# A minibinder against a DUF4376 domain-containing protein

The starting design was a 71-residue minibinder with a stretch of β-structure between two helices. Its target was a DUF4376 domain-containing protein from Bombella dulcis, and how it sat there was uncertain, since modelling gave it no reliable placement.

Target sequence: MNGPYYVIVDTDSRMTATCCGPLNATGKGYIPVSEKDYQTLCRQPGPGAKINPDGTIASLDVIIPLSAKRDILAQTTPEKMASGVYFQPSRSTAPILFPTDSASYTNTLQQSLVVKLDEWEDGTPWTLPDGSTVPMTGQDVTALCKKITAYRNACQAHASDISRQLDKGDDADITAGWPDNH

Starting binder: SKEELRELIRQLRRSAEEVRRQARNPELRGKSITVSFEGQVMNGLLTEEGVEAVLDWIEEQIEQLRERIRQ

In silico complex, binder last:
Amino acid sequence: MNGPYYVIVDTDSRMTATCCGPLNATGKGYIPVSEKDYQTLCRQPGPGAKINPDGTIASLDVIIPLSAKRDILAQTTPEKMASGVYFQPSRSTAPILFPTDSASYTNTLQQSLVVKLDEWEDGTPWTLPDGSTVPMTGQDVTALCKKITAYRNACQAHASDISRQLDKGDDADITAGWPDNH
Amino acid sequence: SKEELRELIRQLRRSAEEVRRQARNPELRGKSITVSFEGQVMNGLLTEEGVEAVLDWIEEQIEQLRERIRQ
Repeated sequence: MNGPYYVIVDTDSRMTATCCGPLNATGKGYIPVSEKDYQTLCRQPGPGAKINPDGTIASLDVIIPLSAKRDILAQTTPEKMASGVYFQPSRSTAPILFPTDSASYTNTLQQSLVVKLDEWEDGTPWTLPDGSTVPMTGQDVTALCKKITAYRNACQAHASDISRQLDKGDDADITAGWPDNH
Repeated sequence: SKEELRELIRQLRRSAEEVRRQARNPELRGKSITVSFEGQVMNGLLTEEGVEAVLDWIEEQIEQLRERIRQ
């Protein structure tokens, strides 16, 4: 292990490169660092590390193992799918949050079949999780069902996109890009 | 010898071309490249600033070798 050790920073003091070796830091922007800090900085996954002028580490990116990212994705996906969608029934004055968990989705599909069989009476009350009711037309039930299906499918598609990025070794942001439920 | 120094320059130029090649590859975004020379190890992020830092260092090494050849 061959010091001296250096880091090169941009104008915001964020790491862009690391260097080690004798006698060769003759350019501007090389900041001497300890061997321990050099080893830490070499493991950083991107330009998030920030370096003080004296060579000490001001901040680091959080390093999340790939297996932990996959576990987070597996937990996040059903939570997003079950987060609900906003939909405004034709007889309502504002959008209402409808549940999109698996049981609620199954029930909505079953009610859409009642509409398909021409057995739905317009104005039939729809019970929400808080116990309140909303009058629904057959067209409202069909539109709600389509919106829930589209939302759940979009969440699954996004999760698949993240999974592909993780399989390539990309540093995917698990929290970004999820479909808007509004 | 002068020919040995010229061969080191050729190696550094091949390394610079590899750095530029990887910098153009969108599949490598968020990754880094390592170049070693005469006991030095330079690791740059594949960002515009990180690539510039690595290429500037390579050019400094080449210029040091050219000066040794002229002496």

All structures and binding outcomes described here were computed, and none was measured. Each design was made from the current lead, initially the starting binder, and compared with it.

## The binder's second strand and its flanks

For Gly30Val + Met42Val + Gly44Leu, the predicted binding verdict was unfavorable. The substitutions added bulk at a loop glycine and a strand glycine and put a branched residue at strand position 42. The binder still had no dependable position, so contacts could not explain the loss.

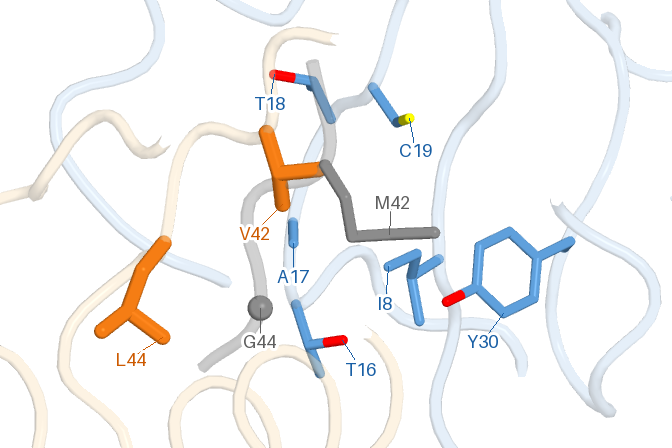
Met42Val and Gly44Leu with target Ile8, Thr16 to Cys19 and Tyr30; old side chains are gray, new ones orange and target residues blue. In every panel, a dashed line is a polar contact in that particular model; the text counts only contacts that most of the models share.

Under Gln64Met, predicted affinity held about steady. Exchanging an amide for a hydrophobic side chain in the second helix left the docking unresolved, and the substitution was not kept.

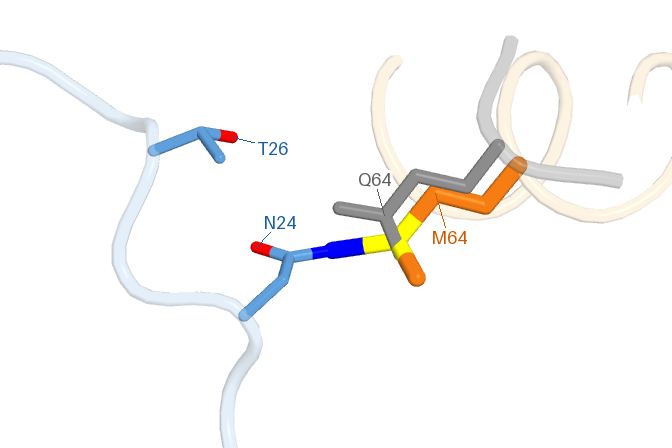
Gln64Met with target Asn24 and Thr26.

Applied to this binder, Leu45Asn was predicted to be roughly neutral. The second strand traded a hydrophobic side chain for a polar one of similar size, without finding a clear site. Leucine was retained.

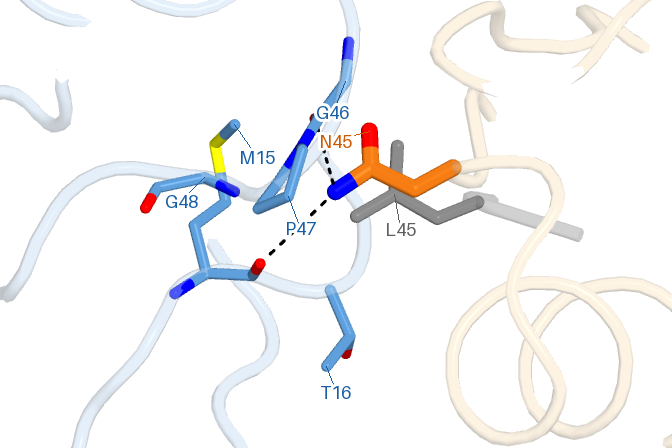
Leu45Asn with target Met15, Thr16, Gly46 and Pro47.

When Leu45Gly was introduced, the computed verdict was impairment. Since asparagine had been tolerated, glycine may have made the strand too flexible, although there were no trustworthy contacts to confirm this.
══════
> **About this task**
In the answer, the lines from the one containing "Gln64Met with target Asn24 and Thr26." to the end of the records above must be written out exactly, both ends included; the pictures must not appear.

> **Your response**
Gln64Met with target Asn24 and Thr26.

Applied to this binder, Leu45Asn was predicted to be roughly neutral. The second strand traded a hydrophobic side chain for a polar one of similar size, without finding a clear site. Leucine was retained.

Leu45Asn with target Met15, Thr16, Gly46 and Pro47.

When Leu45Gly was introduced, the computed verdict was impairment. Since asparagine had been tolerated, glycine may have made the strand too flexible, although there were no trustworthy contacts to confirm this.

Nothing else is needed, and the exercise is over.